I will never be in a relationship with anyone who can't accept XP's place in my life. In fact, one of the first things I told the bloke I'm currently seeing was my history with XP and our current situation. And no, I'm not secretly still in love with him or anything like that,which other posters have suggested is the only reason one would keep in touch with an ex. We are just great friends.

If the OP's DP and his ex still wanted to be together, they would. They aren't, so no cause for concern. Becoming involved with a person with children will always have it's difficulties. So if you have to tolerate an ex (and the mother of his children) suck it up!! Or find someone else. OP, why punish him, his children, family and ex because of your paranoia?

Animation · 11/07/2010 08:01

NiandraLaDes

"suck it up or find someone else.OP, why punish him, family and ex because of your parania."

Never mind my "queen bee" statement - you're saying that the OP is paranoid and wants to punish everyone - bloody hell !! How did you come to that conclusion?

OrmRenewed · 11/07/2010 08:30

"Also, this is a testament to these peoples hearts.
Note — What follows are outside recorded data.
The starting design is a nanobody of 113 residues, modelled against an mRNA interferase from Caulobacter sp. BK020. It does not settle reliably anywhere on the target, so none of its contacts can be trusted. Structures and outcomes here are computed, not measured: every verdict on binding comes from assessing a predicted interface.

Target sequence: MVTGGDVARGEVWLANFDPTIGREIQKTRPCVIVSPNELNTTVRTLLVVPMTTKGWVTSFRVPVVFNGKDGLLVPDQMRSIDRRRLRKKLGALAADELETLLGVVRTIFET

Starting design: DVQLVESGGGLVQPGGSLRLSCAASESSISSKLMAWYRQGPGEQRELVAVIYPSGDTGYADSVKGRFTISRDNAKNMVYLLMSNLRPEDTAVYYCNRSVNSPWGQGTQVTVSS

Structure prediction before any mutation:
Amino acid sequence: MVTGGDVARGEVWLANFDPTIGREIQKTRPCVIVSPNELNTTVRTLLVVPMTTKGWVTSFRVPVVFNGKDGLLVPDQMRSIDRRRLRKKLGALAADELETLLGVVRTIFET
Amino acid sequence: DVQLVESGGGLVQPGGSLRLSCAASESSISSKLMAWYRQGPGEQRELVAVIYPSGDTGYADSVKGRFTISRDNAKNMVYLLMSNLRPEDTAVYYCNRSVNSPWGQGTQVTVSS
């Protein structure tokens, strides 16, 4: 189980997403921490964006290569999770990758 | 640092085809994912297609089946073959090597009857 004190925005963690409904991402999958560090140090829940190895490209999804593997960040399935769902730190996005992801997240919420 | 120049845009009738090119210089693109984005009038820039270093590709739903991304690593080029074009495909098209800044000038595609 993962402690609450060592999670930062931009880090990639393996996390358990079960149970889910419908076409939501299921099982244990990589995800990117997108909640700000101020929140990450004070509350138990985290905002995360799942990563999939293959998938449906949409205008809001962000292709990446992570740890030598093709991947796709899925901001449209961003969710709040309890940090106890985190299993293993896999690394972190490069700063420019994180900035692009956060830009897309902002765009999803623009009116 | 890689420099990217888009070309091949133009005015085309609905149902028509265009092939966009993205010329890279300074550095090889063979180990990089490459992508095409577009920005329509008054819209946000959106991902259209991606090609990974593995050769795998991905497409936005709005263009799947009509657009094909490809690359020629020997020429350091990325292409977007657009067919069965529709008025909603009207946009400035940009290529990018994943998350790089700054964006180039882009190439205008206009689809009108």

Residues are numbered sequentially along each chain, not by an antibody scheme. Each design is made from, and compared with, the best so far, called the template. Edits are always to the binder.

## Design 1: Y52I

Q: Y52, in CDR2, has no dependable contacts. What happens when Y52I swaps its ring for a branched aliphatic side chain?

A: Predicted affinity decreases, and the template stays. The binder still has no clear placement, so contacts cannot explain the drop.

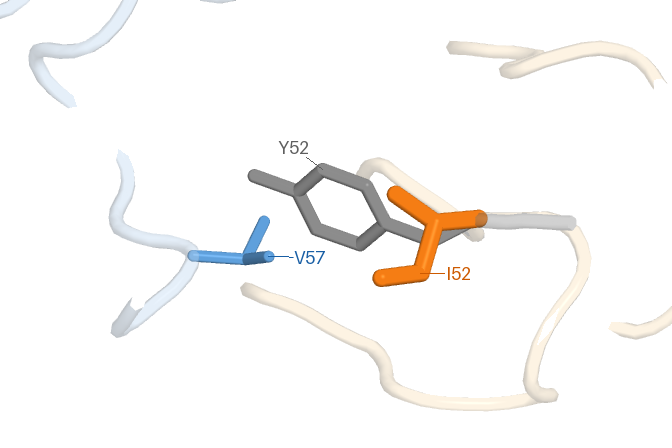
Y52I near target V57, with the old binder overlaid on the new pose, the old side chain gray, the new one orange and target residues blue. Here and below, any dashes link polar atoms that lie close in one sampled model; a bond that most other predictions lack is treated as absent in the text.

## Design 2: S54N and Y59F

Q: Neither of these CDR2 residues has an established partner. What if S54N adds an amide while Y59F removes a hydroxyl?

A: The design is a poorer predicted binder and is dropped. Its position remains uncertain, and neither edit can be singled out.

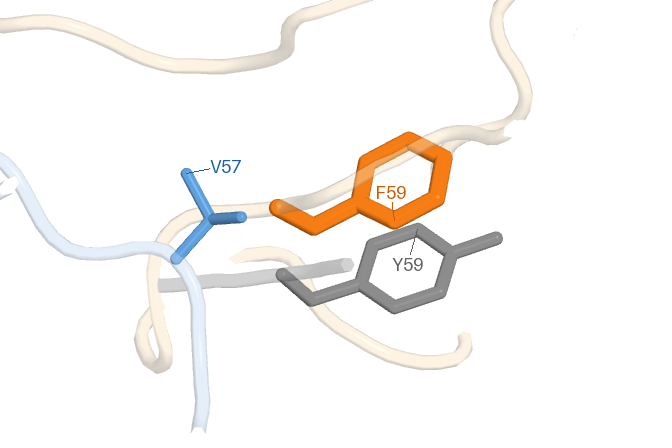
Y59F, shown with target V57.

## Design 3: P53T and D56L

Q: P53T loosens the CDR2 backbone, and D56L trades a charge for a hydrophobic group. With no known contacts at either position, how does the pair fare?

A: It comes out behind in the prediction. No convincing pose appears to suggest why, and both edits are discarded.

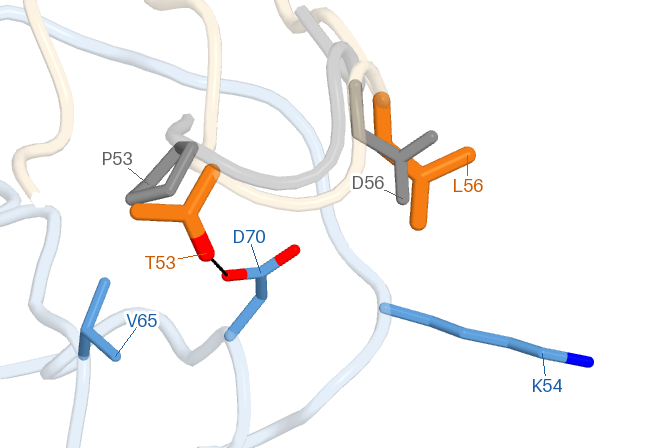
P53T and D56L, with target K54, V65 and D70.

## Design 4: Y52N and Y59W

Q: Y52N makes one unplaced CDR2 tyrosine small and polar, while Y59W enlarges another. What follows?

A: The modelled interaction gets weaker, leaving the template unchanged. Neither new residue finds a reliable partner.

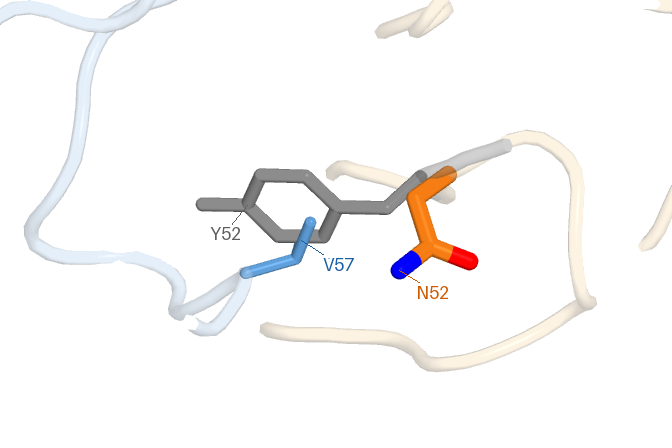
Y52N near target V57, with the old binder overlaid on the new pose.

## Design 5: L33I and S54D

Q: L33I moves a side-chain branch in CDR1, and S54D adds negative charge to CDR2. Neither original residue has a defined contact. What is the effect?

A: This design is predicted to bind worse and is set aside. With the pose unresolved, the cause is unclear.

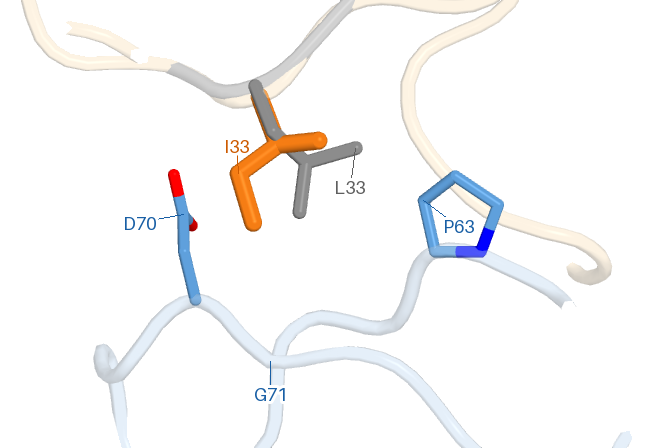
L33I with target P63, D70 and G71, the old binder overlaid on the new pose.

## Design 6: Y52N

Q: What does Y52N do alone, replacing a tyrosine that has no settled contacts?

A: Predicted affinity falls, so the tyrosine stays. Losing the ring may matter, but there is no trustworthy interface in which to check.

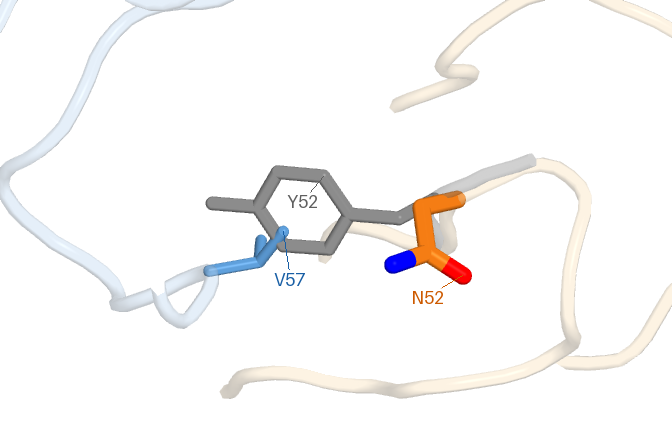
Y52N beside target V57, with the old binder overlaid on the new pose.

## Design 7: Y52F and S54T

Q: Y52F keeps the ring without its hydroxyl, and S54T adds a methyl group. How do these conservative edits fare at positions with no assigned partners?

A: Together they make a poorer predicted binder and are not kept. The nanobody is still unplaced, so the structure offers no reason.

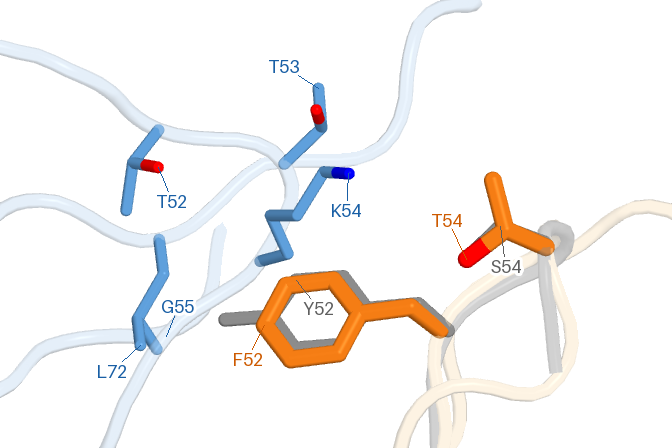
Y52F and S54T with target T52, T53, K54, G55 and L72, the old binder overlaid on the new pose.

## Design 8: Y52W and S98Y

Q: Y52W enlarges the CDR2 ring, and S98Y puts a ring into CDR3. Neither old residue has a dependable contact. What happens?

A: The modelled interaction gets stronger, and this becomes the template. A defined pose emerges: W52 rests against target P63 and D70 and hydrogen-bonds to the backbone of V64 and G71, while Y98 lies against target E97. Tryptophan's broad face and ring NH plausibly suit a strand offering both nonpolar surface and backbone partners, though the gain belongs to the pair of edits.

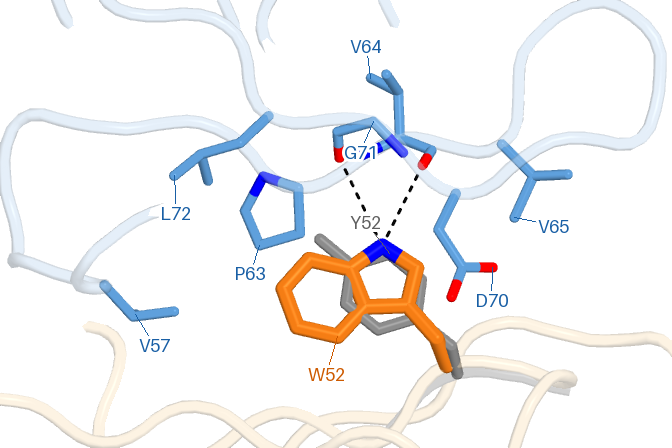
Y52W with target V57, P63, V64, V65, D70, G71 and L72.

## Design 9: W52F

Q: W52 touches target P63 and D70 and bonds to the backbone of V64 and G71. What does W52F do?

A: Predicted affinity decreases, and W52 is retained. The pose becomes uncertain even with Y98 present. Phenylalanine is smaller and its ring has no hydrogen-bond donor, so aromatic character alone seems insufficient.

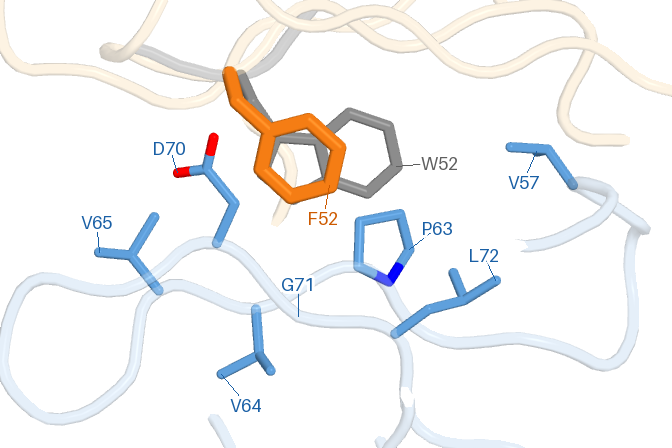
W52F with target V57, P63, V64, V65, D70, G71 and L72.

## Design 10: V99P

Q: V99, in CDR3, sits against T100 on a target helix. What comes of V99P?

If they can all come out a divorce and still be kind to everyone, then they are GOOD PEOPLE!!! Be reassured because if that is true, they will be good to you too. 2

Yes. What exactly is wrong with being generous and open-minded?

Animation · 11/07/2010 09:06

OrmRenewed

Sounds good to me. It also applies to the OP as well - it would be nice if the ex-wife could make an effort to extend the same hand of kindness to her, to make her feel included and welcome in this family situation.